[[ EXCERPTED DATA open ]]
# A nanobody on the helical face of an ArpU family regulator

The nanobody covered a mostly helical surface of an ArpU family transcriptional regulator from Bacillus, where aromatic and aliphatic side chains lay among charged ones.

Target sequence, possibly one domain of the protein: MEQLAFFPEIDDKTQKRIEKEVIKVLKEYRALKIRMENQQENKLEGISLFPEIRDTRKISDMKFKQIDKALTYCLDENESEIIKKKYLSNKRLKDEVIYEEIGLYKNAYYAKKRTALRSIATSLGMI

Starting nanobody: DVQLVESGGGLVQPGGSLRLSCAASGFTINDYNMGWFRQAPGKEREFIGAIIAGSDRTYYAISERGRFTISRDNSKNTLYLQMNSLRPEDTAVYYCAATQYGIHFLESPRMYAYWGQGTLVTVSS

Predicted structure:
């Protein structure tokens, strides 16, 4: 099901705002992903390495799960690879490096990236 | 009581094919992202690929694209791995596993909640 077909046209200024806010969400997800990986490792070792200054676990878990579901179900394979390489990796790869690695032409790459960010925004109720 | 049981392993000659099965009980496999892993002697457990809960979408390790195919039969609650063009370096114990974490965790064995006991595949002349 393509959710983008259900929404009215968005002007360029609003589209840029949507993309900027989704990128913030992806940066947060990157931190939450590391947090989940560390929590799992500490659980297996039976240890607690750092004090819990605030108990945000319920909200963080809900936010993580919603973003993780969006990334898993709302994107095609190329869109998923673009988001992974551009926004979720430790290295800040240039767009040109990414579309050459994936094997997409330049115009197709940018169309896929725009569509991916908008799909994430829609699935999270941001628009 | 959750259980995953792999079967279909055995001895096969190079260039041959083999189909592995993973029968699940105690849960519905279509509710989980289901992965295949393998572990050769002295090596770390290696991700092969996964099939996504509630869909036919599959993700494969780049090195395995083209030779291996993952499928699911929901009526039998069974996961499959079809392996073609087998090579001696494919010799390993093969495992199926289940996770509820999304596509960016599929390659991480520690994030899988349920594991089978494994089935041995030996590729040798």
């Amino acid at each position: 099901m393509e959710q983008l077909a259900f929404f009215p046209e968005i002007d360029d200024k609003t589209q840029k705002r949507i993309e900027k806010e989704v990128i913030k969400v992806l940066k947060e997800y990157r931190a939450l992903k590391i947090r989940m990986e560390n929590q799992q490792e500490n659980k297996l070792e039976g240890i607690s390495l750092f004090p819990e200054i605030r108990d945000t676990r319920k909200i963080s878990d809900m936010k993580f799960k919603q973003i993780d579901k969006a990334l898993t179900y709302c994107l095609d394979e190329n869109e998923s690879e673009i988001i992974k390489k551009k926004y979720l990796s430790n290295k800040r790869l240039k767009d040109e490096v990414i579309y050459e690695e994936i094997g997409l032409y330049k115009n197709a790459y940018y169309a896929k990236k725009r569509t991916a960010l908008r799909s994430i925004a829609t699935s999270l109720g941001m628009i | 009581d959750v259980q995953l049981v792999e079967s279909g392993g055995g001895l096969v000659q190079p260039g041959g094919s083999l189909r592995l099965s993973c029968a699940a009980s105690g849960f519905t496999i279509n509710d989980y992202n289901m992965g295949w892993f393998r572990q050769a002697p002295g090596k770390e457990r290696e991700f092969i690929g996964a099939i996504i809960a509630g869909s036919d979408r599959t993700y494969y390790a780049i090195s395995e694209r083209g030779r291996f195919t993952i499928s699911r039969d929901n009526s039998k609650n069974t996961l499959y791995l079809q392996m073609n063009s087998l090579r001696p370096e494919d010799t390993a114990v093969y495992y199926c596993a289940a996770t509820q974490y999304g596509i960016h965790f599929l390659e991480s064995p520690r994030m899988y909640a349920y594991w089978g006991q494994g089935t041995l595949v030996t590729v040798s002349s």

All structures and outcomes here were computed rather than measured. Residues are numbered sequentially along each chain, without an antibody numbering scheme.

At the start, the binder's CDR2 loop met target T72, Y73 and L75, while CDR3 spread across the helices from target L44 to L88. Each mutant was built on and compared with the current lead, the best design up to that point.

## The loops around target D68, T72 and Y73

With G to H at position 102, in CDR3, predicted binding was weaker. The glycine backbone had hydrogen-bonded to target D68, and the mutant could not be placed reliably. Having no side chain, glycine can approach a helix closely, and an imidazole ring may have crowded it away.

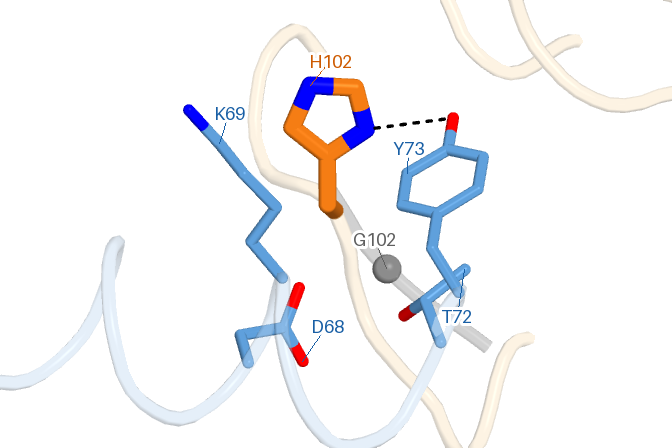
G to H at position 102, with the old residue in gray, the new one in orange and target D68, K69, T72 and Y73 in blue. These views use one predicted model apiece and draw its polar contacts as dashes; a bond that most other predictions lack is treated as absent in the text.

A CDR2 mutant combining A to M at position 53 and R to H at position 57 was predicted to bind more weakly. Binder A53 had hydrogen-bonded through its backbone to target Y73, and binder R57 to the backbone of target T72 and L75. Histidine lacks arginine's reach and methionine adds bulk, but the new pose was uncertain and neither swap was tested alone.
[[ EXCERPTED DATA closed ]]
▸ **AIM OF THE TASK**
Leaving out the images, repeat the listing above exactly.

▸ **SOLUTION BELOW**
# A nanobody on the helical face of an ArpU family regulator

The nanobody covered a mostly helical surface of an ArpU family transcriptional regulator from Bacillus, where aromatic and aliphatic side chains lay among charged ones.

Target sequence, possibly one domain of the protein: MEQLAFFPEIDDKTQKRIEKEVIKVLKEYRALKIRMENQQENKLEGISLFPEIRDTRKISDMKFKQIDKALTYCLDENESEIIKKKYLSNKRLKDEVIYEEIGLYKNAYYAKKRTALRSIATSLGMI

Starting nanobody: DVQLVESGGGLVQPGGSLRLSCAASGFTINDYNMGWFRQAPGKEREFIGAIIAGSDRTYYAISERGRFTISRDNSKNTLYLQMNSLRPEDTAVYYCAATQYGIHFLESPRMYAYWGQGTLVTVSS

Predicted structure:
């Protein structure tokens, strides 16, 4: 099901705002992903390495799960690879490096990236 | 009581094919992202690929694209791995596993909640 077909046209200024806010969400997800990986490792070792200054676990878990579901179900394979390489990796790869690695032409790459960010925004109720 | 049981392993000659099965009980496999892993002697457990809960979408390790195919039969609650063009370096114990974490965790064995006991595949002349 393509959710983008259900929404009215968005002007360029609003589209840029949507993309900027989704990128913030992806940066947060990157931190939450590391947090989940560390929590799992500490659980297996039976240890607690750092004090819990605030108990945000319920909200963080809900936010993580919603973003993780969006990334898993709302994107095609190329869109998923673009988001992974551009926004979720430790290295800040240039767009040109990414579309050459994936094997997409330049115009197709940018169309896929725009569509991916908008799909994430829609699935999270941001628009 | 959750259980995953792999079967279909055995001895096969190079260039041959083999189909592995993973029968699940105690849960519905279509509710989980289901992965295949393998572990050769002295090596770390290696991700092969996964099939996504509630869909036919599959993700494969780049090195395995083209030779291996993952499928699911929901009526039998069974996961499959079809392996073609087998090579001696494919010799390993093969495992199926289940996770509820999304596509960016599929390659991480520690994030899988349920594991089978494994089935041995030996590729040798």
């Amino acid at each position: 099901m393509e959710q983008l077909a259900f929404f009215p046209e968005i002007d360029d200024k609003t589209q840029k705002r949507i993309e900027k806010e989704v990128i913030k969400v992806l940066k947060e997800y990157r931190a939450l992903k590391i947090r989940m990986e560390n929590q799992q490792e500490n659980k297996l070792e039976g240890i607690s390495l750092f004090p819990e200054i605030r108990d945000t676990r319920k909200i963080s878990d809900m936010k993580f799960k919603q973003i993780d579901k969006a990334l898993t179900y709302c994107l095609d394979e190329n869109e998923s690879e673009i988001i992974k390489k551009k926004y979720l990796s430790n290295k800040r790869l240039k767009d040109e490096v990414i579309y050459e690695e994936i094997g997409l032409y330049k115009n197709a790459y940018y169309a896929k990236k725009r569509t991916a960010l908008r799909s994430i925004a829609t699935s999270l109720g941001m628009i | 009581d959750v259980q995953l049981v792999e079967s279909g392993g055995g001895l096969v000659q190079p260039g041959g094919s083999l189909r592995l099965s993973c029968a699940a009980s105690g849960f519905t496999i279509n509710d989980y992202n289901m992965g295949w892993f393998r572990q050769a002697p002295g090596k770390e457990r290696e991700f092969i690929g996964a099939i996504i809960a509630g869909s036919d979408r599959t993700y494969y390790a780049i090195s395995e694209r083209g030779r291996f195919t993952i499928s699911r039969d929901n009526s039998k609650n069974t996961l499959y791995l079809q392996m073609n063009s087998l090579r001696p370096e494919d010799t390993a114990v093969y495992y199926c596993a289940a996770t509820q974490y999304g596509i960016h965790f599929l390659e991480s064995p520690r994030m899988y909640a349920y594991w089978g006991q494994g089935t041995l595949v030996t590729v040798s002349s």

All structures and outcomes here were computed rather than measured. Residues are numbered sequentially along each chain, without an antibody numbering scheme.

At the start, the binder's CDR2 loop met target T72, Y73 and L75, while CDR3 spread across the helices from target L44 to L88. Each mutant was built on and compared with the current lead, the best design up to that point.

## The loops around target D68, T72 and Y73

With G to H at position 102, in CDR3, predicted binding was weaker. The glycine backbone had hydrogen-bonded to target D68, and the mutant could not be placed reliably. Having no side chain, glycine can approach a helix closely, and an imidazole ring may have crowded it away.

G to H at position 102, with the old residue in gray, the new one in orange and target D68, K69, T72 and Y73 in blue. These views use one predicted model apiece and draw its polar contacts as dashes; a bond that most other predictions lack is treated as absent in the text.

A CDR2 mutant combining A to M at position 53 and R to H at position 57 was predicted to bind more weakly. Binder A53 had hydrogen-bonded through its backbone to target Y73, and binder R57 to the backbone of target T72 and L75. Histidine lacks arginine's reach and methionine adds bulk, but the new pose was uncertain and neither swap was tested alone.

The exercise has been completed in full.